BEGIN

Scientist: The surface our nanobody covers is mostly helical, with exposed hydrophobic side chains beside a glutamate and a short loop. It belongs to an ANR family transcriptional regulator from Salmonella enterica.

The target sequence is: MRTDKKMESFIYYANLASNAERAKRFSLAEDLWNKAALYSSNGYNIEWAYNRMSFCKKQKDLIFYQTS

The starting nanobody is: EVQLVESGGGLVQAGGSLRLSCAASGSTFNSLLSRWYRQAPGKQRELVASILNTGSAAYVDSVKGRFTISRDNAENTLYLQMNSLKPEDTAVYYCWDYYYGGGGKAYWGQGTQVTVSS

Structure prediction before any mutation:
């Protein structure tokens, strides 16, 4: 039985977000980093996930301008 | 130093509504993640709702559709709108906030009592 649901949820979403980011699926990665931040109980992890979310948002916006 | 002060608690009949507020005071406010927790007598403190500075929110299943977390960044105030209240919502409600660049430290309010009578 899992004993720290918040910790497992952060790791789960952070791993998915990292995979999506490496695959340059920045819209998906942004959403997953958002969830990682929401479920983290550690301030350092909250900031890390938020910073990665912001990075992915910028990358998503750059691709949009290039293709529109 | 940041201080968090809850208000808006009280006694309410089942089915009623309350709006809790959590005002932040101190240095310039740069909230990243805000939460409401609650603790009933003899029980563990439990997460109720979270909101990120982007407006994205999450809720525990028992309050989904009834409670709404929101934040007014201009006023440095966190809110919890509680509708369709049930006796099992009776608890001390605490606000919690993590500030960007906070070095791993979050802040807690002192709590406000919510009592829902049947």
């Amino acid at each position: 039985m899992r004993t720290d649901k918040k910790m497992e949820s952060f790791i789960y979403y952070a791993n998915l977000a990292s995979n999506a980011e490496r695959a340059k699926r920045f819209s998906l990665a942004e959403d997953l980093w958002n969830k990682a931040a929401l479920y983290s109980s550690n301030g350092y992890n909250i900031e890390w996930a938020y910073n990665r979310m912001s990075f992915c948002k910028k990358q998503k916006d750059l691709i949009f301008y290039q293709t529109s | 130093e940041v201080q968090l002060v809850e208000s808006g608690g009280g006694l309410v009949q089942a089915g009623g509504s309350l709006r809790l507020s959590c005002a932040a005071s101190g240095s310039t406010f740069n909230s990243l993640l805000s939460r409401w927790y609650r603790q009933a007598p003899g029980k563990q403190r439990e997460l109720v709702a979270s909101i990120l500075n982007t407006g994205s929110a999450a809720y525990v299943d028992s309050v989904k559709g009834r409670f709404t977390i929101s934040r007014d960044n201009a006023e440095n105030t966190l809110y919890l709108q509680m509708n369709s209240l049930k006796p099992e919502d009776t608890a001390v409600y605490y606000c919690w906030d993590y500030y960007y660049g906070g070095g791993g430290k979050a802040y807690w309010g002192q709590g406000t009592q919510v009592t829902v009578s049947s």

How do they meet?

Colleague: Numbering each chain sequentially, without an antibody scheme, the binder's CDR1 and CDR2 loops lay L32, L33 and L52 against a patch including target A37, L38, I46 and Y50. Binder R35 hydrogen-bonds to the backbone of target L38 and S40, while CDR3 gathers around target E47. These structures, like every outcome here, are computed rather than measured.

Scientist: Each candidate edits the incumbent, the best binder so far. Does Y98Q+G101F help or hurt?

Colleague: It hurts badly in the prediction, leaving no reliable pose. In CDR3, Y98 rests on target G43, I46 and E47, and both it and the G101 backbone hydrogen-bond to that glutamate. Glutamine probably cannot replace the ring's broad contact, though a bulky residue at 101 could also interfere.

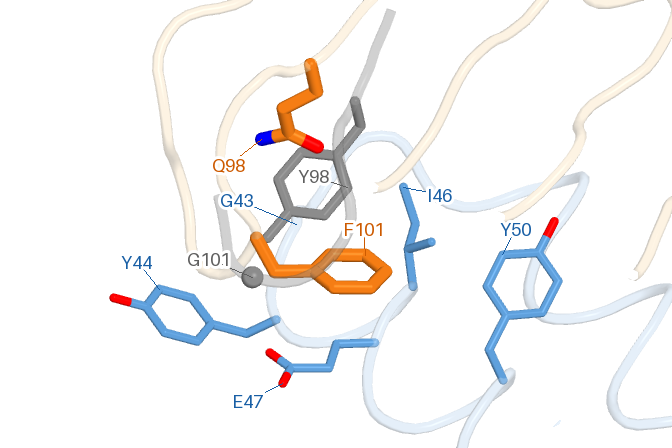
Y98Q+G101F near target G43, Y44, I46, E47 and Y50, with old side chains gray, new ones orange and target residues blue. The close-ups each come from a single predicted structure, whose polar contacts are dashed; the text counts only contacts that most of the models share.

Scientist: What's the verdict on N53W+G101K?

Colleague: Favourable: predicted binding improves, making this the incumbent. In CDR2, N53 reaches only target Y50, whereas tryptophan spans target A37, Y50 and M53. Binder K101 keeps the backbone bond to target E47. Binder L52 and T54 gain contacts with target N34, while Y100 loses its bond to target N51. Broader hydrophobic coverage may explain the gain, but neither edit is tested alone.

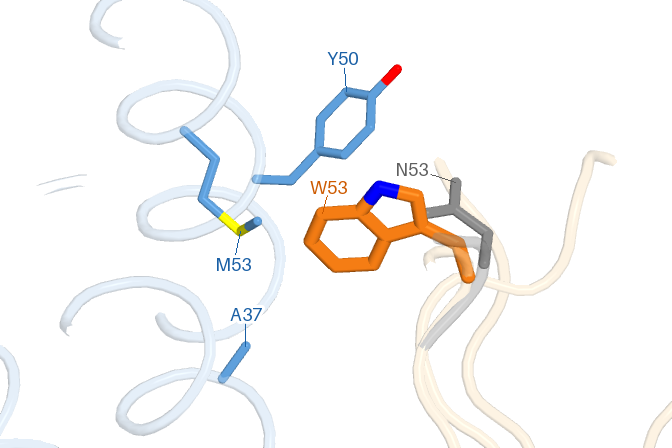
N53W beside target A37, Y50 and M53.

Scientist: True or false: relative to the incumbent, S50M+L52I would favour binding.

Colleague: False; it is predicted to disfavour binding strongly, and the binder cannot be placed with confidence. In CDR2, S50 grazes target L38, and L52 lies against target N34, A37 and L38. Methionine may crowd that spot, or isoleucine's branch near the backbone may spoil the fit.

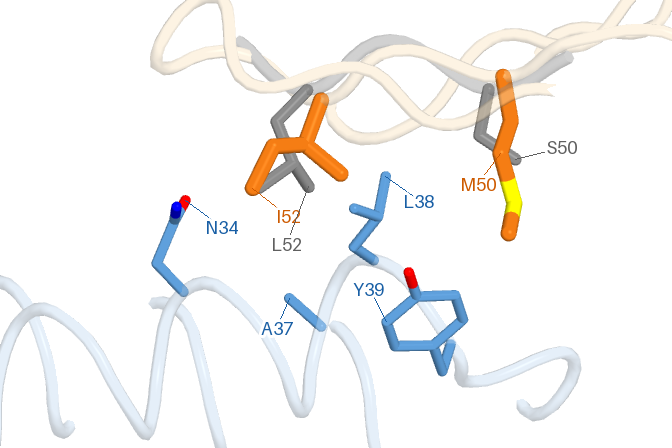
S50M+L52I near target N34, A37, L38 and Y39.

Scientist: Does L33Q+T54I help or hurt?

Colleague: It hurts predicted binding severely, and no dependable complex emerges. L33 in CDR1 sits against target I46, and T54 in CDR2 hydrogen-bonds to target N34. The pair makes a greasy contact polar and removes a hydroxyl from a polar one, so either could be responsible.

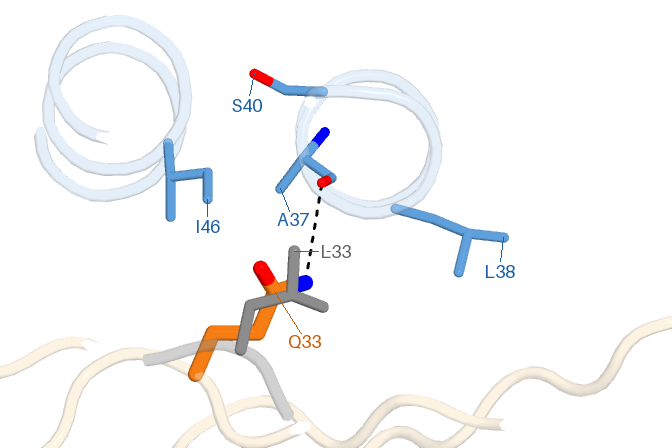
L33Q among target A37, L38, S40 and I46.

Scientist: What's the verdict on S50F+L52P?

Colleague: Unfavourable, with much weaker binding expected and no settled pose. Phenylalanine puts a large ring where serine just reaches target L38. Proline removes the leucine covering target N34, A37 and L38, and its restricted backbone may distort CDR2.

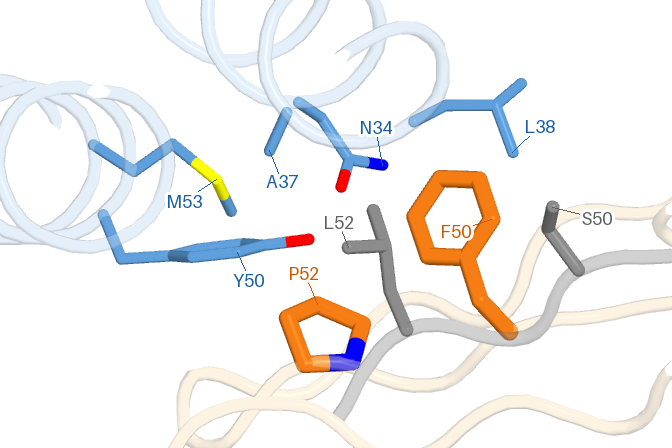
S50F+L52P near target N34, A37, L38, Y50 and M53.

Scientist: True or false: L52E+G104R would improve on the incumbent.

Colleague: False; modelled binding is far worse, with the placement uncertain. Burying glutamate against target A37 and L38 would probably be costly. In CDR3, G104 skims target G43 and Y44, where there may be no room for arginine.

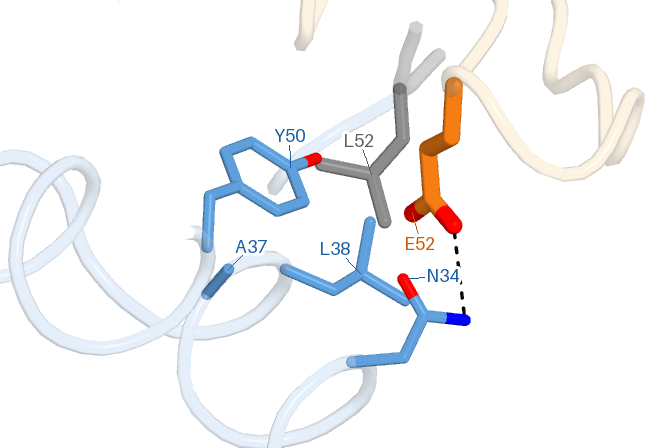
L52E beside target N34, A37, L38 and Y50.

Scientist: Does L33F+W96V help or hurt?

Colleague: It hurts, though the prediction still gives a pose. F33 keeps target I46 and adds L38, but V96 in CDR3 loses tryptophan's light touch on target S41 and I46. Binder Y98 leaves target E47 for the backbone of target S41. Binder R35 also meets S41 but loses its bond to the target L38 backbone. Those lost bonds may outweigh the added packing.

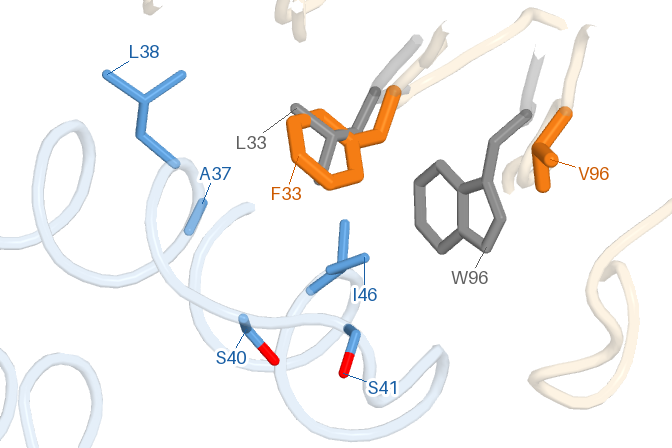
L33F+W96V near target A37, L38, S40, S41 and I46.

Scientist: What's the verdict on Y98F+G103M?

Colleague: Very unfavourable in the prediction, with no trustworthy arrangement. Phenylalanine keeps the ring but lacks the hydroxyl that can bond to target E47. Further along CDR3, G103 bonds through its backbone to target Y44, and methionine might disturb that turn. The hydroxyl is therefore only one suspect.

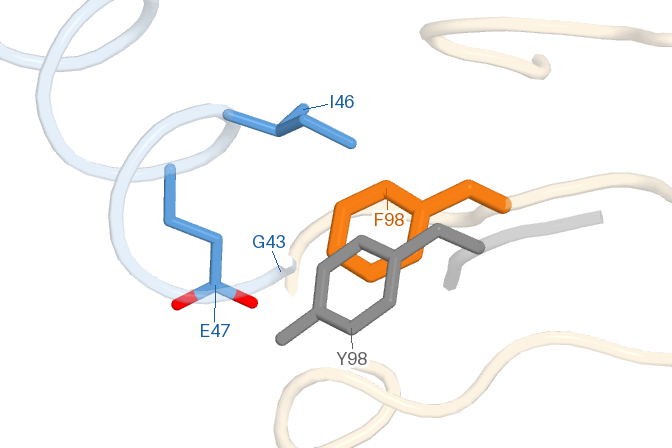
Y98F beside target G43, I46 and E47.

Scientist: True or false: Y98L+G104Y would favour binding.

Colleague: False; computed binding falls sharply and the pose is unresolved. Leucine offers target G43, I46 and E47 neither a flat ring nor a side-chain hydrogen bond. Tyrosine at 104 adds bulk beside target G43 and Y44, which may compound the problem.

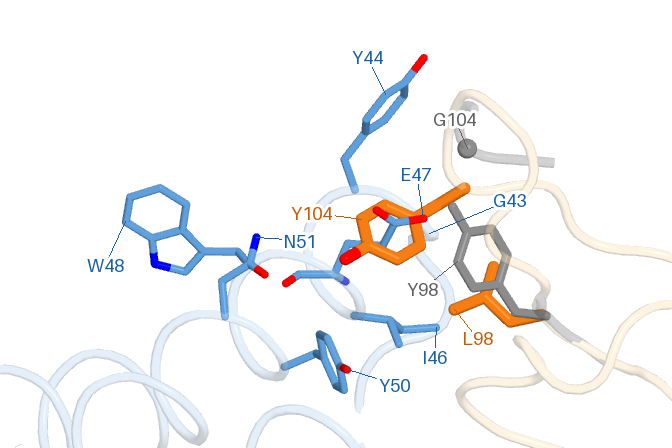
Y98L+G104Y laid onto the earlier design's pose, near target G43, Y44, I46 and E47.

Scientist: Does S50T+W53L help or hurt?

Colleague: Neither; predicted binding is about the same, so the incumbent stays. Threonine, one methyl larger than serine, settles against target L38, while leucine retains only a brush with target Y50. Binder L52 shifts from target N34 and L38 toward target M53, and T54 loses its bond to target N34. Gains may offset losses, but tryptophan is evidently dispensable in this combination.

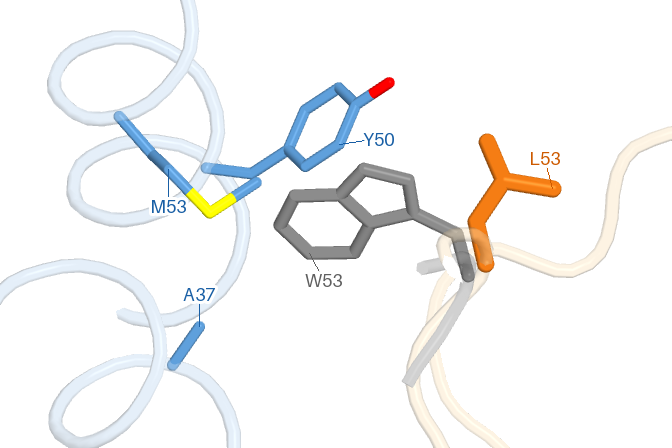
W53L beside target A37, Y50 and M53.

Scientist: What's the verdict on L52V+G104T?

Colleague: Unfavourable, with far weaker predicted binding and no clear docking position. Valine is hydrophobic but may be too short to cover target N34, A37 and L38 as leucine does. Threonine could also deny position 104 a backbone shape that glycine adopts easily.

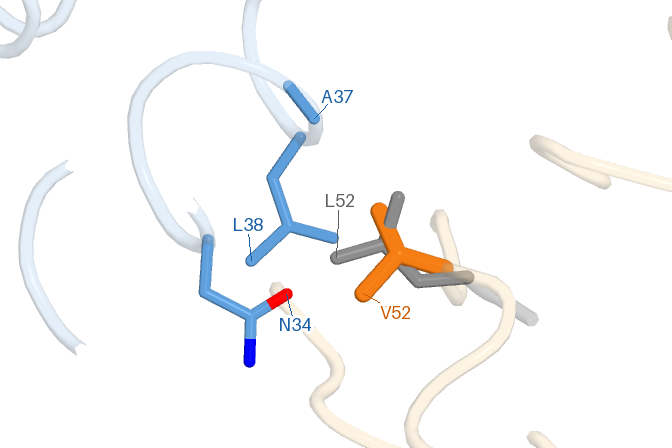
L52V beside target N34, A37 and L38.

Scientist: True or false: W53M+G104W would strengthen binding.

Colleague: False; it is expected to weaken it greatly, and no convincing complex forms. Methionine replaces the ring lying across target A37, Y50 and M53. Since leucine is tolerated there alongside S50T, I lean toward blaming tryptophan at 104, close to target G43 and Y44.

END

* WORK REQUIRED: Pull every line containing "What" out of the data above.

* TASK OUTPUT:
Scientist: What's the verdict on N53W+G101K?
Scientist: What's the verdict on S50F+L52P?
Scientist: What's the verdict on Y98F+G103M?
Scientist: What's the verdict on L52V+G104T?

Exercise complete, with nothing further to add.